AVAILABLE DATA:
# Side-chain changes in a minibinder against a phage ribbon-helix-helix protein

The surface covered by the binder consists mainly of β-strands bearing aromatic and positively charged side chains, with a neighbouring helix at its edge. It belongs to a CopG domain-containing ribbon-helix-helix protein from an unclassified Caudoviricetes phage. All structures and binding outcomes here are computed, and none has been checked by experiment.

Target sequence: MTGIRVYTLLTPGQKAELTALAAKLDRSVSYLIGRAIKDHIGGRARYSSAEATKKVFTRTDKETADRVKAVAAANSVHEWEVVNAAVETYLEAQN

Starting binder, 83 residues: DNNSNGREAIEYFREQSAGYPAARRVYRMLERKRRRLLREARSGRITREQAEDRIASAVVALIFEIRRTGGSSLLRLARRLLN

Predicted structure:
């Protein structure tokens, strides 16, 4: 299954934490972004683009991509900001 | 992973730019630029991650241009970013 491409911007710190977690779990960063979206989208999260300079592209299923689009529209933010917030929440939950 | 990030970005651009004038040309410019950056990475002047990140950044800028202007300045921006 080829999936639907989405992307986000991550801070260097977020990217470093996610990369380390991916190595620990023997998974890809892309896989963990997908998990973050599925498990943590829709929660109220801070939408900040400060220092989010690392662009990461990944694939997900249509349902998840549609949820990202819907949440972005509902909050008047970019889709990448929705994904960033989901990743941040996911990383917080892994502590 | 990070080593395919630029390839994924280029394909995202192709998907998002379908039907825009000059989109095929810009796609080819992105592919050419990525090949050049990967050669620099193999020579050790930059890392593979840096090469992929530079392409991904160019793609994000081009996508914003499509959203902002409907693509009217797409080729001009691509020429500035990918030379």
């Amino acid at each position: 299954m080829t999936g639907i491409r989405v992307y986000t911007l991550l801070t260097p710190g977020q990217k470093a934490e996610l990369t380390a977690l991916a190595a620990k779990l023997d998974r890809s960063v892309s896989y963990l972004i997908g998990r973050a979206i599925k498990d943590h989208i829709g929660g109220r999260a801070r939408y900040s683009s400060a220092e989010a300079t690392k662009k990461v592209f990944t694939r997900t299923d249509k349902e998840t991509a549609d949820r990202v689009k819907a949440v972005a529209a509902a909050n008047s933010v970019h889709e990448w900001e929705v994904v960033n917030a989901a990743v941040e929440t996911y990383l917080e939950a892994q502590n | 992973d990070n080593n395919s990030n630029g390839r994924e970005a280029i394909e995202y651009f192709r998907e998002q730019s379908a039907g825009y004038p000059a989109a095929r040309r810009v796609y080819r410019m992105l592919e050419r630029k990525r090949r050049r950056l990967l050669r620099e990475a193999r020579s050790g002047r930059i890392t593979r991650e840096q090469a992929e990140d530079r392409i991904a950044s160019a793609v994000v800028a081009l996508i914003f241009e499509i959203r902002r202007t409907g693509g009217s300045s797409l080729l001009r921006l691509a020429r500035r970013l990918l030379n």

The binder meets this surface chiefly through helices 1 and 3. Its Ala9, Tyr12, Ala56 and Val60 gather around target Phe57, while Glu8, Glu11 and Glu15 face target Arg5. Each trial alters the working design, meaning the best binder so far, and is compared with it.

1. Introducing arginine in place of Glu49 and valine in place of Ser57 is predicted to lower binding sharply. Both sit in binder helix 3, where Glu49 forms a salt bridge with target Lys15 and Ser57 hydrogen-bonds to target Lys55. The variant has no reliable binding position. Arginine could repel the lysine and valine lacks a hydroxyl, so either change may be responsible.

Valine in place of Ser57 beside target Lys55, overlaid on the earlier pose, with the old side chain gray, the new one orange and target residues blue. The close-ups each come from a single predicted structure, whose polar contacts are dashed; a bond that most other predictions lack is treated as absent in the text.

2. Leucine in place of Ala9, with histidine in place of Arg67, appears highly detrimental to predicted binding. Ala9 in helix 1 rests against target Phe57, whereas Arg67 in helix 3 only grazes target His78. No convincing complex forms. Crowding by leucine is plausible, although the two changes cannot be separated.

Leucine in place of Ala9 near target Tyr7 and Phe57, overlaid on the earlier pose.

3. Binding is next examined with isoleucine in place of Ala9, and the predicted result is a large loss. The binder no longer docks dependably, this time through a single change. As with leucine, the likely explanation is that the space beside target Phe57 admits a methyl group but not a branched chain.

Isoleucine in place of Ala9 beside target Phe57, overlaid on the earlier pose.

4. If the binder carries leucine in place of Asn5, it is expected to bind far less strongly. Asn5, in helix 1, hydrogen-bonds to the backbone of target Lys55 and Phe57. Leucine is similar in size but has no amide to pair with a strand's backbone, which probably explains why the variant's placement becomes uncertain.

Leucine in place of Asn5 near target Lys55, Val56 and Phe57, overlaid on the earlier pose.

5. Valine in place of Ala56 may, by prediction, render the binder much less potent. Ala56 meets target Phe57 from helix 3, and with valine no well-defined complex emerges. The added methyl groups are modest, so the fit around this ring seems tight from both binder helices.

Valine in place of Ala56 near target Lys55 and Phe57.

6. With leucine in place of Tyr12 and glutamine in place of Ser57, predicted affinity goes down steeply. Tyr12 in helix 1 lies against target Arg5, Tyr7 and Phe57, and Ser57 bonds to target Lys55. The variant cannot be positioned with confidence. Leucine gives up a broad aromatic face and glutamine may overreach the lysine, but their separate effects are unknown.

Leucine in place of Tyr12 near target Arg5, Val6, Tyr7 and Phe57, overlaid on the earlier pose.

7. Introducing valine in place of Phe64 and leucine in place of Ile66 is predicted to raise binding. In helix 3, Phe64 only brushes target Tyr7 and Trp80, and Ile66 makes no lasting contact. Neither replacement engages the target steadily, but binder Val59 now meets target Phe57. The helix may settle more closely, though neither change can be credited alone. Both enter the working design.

WHAT YOU WILL DO: Using the material above, gather every line that includes "methyl".

SOLUTION:
3. Binding is next examined with isoleucine in place of Ala9, and the predicted result is a large loss. The binder no longer docks dependably, this time through a single change. As with leucine, the likely explanation is that the space beside target Phe57 admits a methyl group but not a branched chain.
5. Valine in place of Ala56 may, by prediction, render the binder much less potent. Ala56 meets target Phe57 from helix 3, and with valine no well-defined complex emerges. The added methyl groups are modest, so the fit around this ring seems tight from both binder helices.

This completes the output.